So... here's Taylor Swift. You don't have to put me out on the ice floe just yet! This one's also really nice, I might buy it.
@wonderella: It took a horrifying natural disaster but Taylor Swift finally got to finish something onstage #187799HAITI
Video footage from Day 1, Day 2, Day 3, and so on. I looked a way for a bit. I don't know if that makes me cowardly as a person or discreet as a blogger.
Here's Nicole Kidman talking about a survivor named Jeannette, who "came out singing," which is a testament to the human spirit. Also, if the phones are busy, "please keep trying." I half wanted her to say, "and if you keep calling because you want to get Zac Efron, please stop trying. NO, ROBERT PATTINSON IS NOT TAKING CALLS."
Christina Aguilera performing now. I really do like her new bob. I'm seriously to a point where I don't know what to say. Everything's either too awful or too trivial.
Celebrity Phone Bank. Julia Roberts is talking to a caller who has boys aged eight and four: "Aw, that's fantastic... I was just talking to my husband last night, about all those little kids..." She looks like she just rolled out of bed, which I actually respect, because it would be kind of crappy to show up all sequined and made up.
I'm sorry, Anderson, I can't watch them dig out a crushed little girl with their one shovel. I just can't. ("I believed I would live. I wasn't scared at all.")
Yeah, that's Spielberg on the phone bank. Jack Nicholson is, in fact, there, in sunglasses with red lenses. There's Robin Williams as well, and I think I saw Emily Blunt. O hai, it's Robert Pattinson in a heavy beard, the better to get in and out of this studio alive. He talks about the technology--Facebook and Twitter and so on--that has enabled people to connect and save lives and get rescued. He is kind enough not to mention that it is this same technology that has enabled fangirls to hunt him from coast to coast. TAKE THE TWIHARDS' MONEY, RPATTZ. TAKE IT FOR HAITI. TAKE IT ALL.
Sting jams for a bit. It's good to hear something a bit cheerful.
Oh God, it's Clint Eastwood, and his squint is on eleven. Matt Damon's talking and he's just GLARING at him. I really don't think he can make any other expression at this point. His mike also doesn't work. Live television, ladies and gentlemen. Right now, we are taking a moment to remember our fallen peacekeepers. Would I go to hell if I said, "Clint's already had his moment of silence"? Yeah... that's what I thought.
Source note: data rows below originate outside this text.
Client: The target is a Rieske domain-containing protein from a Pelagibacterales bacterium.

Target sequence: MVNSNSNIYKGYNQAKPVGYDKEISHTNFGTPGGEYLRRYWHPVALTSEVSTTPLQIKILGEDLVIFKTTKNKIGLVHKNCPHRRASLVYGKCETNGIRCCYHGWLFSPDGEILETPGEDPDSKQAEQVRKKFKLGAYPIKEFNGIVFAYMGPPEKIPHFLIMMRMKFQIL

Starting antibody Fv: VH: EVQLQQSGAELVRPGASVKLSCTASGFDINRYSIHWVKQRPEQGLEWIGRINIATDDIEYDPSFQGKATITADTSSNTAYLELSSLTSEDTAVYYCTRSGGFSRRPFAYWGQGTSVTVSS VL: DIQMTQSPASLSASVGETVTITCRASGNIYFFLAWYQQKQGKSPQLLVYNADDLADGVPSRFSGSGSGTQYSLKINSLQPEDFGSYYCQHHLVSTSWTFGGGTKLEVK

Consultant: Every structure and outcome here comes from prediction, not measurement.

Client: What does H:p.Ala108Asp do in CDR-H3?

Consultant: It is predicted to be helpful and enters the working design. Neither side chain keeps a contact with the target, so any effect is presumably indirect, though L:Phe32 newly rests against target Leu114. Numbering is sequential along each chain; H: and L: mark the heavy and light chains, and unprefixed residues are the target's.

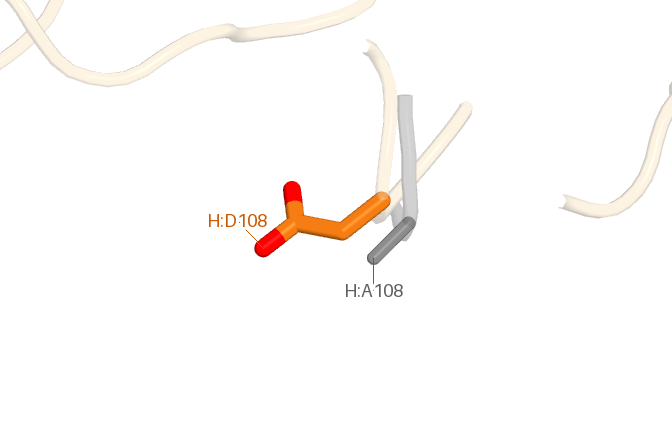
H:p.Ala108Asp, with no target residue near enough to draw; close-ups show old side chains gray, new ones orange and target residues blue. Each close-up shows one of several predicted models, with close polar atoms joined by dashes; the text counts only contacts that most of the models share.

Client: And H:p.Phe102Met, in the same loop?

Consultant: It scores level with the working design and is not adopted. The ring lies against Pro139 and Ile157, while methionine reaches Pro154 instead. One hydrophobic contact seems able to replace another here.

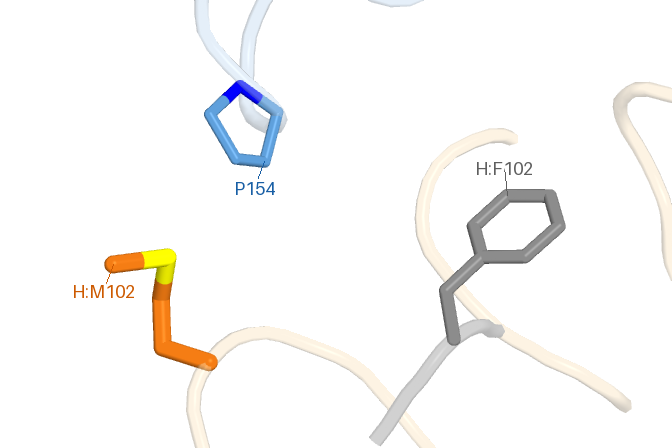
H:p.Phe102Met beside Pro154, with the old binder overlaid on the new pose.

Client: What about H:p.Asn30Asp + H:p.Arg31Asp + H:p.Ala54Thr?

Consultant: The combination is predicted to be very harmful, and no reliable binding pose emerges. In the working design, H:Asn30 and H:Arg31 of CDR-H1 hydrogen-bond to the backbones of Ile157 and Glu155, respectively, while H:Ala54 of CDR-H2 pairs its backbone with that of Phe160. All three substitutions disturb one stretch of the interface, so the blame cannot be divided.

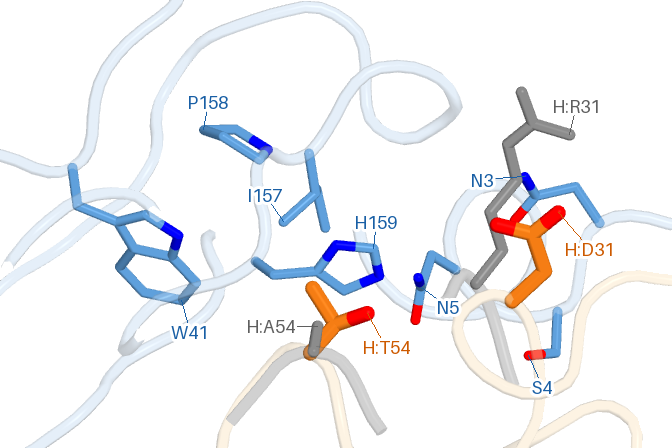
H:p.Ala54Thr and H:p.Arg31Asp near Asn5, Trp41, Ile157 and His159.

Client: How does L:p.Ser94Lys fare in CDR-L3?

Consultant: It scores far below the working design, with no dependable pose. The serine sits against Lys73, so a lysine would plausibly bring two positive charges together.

You can watch this live at http://www.mtv.com/, by the way, and I will be using their chat as a cheat sheet--what the hell? That's Beyonce? She's got bangs down to her nose and I did not recognize her at all. I am assuming this song is called "Halo."
We're hearing a call from a female Presbyterian minister: "Hi, this is Steven Spielberg!" "Hi, Steven Spielberg!" "How have you been feeling, watching all this?" Wow, this is a really long phone call. I'm guessing that someone realized this would be a good caller to air.
President God Morgan Freeman is here to talk about the poem "Tomorrow's Toussaint." I mean, I think that's what he said. It's a lovely poem. I just can't type fast enough. I will never take a commercial break for granted again.